* Task instructions: Taking the listing below, restate word for word each line from the line with "Nothing was measured" to the line with "Initially, the binder's", ends included, and stop there.

* Records to use:
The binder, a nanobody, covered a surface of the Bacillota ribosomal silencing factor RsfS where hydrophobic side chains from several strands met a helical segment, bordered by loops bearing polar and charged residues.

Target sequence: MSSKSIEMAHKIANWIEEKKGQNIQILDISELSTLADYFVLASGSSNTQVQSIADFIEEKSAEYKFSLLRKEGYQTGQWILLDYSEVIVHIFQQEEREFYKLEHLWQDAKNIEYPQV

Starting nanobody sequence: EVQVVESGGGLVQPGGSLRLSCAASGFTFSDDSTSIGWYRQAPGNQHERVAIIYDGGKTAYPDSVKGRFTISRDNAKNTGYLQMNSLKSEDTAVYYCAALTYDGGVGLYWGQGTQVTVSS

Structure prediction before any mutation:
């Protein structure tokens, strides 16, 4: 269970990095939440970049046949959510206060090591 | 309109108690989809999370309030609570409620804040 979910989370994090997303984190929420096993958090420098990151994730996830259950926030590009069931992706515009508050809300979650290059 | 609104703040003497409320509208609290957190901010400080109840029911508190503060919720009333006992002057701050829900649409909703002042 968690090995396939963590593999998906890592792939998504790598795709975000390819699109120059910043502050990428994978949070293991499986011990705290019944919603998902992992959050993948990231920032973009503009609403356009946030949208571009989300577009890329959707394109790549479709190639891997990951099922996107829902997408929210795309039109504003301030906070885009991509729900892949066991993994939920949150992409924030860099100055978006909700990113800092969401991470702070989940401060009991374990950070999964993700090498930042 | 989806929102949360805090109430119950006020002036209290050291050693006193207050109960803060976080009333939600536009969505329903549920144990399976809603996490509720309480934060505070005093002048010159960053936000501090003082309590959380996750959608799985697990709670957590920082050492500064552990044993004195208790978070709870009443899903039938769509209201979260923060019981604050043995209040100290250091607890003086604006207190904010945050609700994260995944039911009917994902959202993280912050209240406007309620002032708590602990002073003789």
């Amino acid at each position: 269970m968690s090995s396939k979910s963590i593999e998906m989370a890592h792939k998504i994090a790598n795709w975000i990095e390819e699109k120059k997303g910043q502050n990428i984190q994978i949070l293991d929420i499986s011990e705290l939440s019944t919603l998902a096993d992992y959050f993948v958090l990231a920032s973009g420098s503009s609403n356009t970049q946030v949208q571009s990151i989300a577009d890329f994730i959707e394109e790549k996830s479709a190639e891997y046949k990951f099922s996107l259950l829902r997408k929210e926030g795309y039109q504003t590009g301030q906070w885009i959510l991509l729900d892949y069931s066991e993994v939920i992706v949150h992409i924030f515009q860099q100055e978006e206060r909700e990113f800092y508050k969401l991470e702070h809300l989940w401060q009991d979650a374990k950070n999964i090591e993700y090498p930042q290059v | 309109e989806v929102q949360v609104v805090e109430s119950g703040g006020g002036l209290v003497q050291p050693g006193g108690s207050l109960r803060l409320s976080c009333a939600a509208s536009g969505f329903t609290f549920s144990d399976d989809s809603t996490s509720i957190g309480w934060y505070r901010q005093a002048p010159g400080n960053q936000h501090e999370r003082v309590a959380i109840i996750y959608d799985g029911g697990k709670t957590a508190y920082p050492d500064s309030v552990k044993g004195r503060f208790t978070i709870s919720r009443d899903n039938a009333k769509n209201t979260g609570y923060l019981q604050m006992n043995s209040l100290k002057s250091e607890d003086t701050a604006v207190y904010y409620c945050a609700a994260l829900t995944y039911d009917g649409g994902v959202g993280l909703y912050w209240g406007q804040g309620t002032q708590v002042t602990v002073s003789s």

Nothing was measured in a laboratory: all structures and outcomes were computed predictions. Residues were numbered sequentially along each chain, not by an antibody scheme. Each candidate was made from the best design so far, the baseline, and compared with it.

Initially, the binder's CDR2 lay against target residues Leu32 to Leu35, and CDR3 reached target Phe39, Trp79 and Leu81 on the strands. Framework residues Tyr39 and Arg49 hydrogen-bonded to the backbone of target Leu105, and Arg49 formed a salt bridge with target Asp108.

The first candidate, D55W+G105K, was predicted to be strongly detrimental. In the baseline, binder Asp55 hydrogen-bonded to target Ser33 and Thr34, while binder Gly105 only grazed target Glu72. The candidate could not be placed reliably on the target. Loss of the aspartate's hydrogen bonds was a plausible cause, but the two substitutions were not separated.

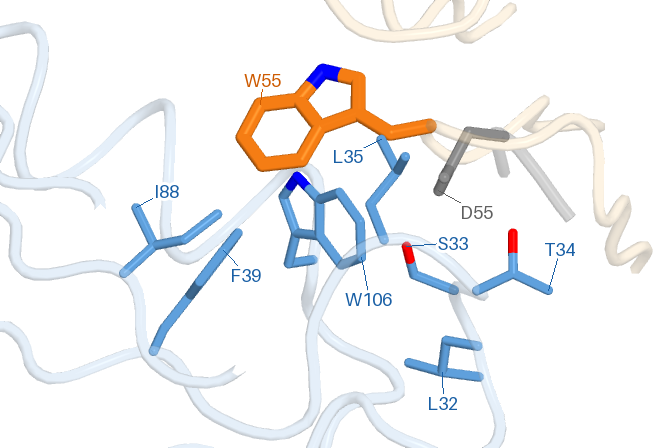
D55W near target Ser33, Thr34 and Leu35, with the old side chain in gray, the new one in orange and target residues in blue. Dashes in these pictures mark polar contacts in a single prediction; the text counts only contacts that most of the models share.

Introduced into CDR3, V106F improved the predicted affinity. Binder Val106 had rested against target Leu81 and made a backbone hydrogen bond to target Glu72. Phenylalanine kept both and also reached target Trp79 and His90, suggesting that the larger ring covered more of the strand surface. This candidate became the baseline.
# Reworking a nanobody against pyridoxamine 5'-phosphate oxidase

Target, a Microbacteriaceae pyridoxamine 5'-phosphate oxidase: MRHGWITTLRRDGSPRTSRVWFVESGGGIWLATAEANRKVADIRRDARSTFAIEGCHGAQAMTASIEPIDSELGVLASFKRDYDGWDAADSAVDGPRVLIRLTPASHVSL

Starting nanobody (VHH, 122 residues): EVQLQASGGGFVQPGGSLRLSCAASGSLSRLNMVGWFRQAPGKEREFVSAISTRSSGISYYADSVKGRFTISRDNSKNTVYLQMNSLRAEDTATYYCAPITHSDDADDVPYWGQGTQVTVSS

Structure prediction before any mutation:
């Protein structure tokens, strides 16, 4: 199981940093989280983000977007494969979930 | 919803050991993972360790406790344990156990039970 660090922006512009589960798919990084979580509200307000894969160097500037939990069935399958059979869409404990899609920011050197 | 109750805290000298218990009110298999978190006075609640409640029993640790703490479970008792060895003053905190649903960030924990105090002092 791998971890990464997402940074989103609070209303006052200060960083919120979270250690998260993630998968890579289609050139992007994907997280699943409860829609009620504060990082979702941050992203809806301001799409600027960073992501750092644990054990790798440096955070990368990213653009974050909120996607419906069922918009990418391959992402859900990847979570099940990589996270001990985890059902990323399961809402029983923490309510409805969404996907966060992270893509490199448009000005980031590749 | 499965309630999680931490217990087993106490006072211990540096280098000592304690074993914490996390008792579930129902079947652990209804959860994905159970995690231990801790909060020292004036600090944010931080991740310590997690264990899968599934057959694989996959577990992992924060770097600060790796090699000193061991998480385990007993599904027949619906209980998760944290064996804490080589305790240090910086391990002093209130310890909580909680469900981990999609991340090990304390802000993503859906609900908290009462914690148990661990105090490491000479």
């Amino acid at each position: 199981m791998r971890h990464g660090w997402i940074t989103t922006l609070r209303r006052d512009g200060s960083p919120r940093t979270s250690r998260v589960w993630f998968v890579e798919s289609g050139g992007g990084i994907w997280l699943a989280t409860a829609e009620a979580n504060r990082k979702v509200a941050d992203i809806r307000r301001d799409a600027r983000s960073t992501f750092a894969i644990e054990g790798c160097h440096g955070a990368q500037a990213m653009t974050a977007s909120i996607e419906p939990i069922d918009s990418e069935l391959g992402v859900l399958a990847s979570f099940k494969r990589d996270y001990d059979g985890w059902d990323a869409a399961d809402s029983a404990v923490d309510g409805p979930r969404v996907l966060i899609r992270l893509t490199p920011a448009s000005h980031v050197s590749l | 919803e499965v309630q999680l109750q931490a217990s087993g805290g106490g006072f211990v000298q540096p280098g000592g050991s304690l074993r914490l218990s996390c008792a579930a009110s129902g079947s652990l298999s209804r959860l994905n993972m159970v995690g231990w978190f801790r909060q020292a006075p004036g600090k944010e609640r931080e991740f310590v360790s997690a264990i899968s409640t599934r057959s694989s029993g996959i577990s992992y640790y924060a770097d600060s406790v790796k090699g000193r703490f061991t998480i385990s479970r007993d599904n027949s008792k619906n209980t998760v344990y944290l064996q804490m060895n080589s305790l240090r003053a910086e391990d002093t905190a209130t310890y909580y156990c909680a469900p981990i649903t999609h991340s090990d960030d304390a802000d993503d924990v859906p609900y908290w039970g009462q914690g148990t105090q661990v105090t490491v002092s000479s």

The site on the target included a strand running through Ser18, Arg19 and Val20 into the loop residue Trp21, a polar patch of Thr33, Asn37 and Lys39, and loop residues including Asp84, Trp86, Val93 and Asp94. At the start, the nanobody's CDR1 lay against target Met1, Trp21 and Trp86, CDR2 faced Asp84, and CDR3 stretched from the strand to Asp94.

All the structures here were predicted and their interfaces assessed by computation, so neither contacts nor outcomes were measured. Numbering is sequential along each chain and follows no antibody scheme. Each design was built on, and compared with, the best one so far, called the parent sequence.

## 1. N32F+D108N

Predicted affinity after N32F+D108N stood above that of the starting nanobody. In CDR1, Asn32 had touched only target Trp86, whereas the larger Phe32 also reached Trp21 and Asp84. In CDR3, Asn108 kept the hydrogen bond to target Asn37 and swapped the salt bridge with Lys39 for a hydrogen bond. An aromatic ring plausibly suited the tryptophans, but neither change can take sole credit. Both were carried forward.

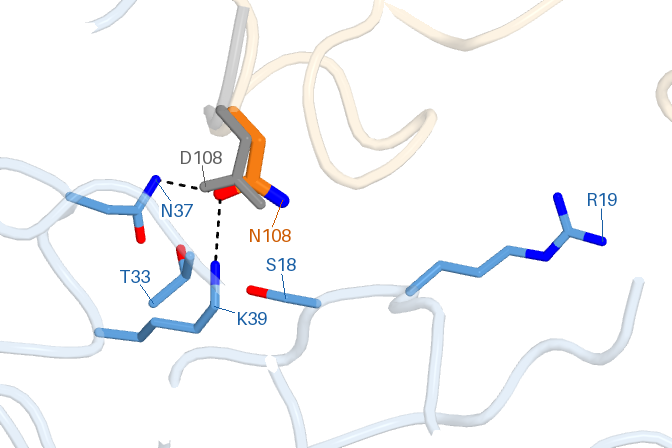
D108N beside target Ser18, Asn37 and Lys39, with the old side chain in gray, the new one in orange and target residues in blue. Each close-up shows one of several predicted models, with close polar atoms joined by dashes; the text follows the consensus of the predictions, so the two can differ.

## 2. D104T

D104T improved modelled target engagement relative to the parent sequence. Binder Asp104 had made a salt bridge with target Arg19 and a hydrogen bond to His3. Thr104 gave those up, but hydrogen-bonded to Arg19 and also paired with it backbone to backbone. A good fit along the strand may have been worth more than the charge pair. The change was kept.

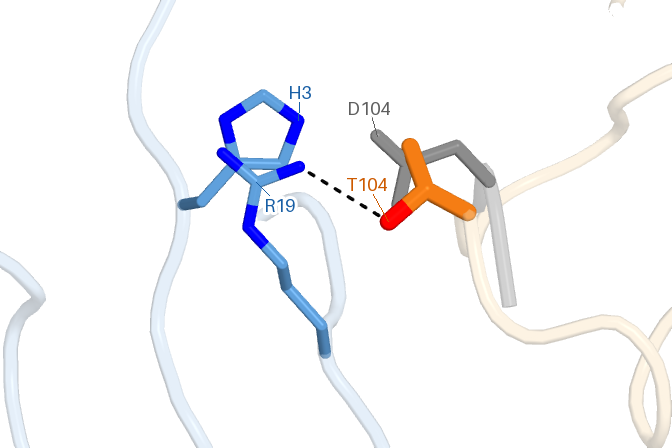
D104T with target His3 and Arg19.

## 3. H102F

* Finished exercise:
Nothing was measured in a laboratory: all structures and outcomes were computed predictions. Residues were numbered sequentially along each chain, not by an antibody scheme. Each candidate was made from the best design so far, the baseline, and compared with it.

Initially, the binder's CDR2 lay against target residues Leu32 to Leu35, and CDR3 reached target Phe39, Trp79 and Leu81 on the strands. Framework residues Tyr39 and Arg49 hydrogen-bonded to the backbone of target Leu105, and Arg49 formed a salt bridge with target Asp108.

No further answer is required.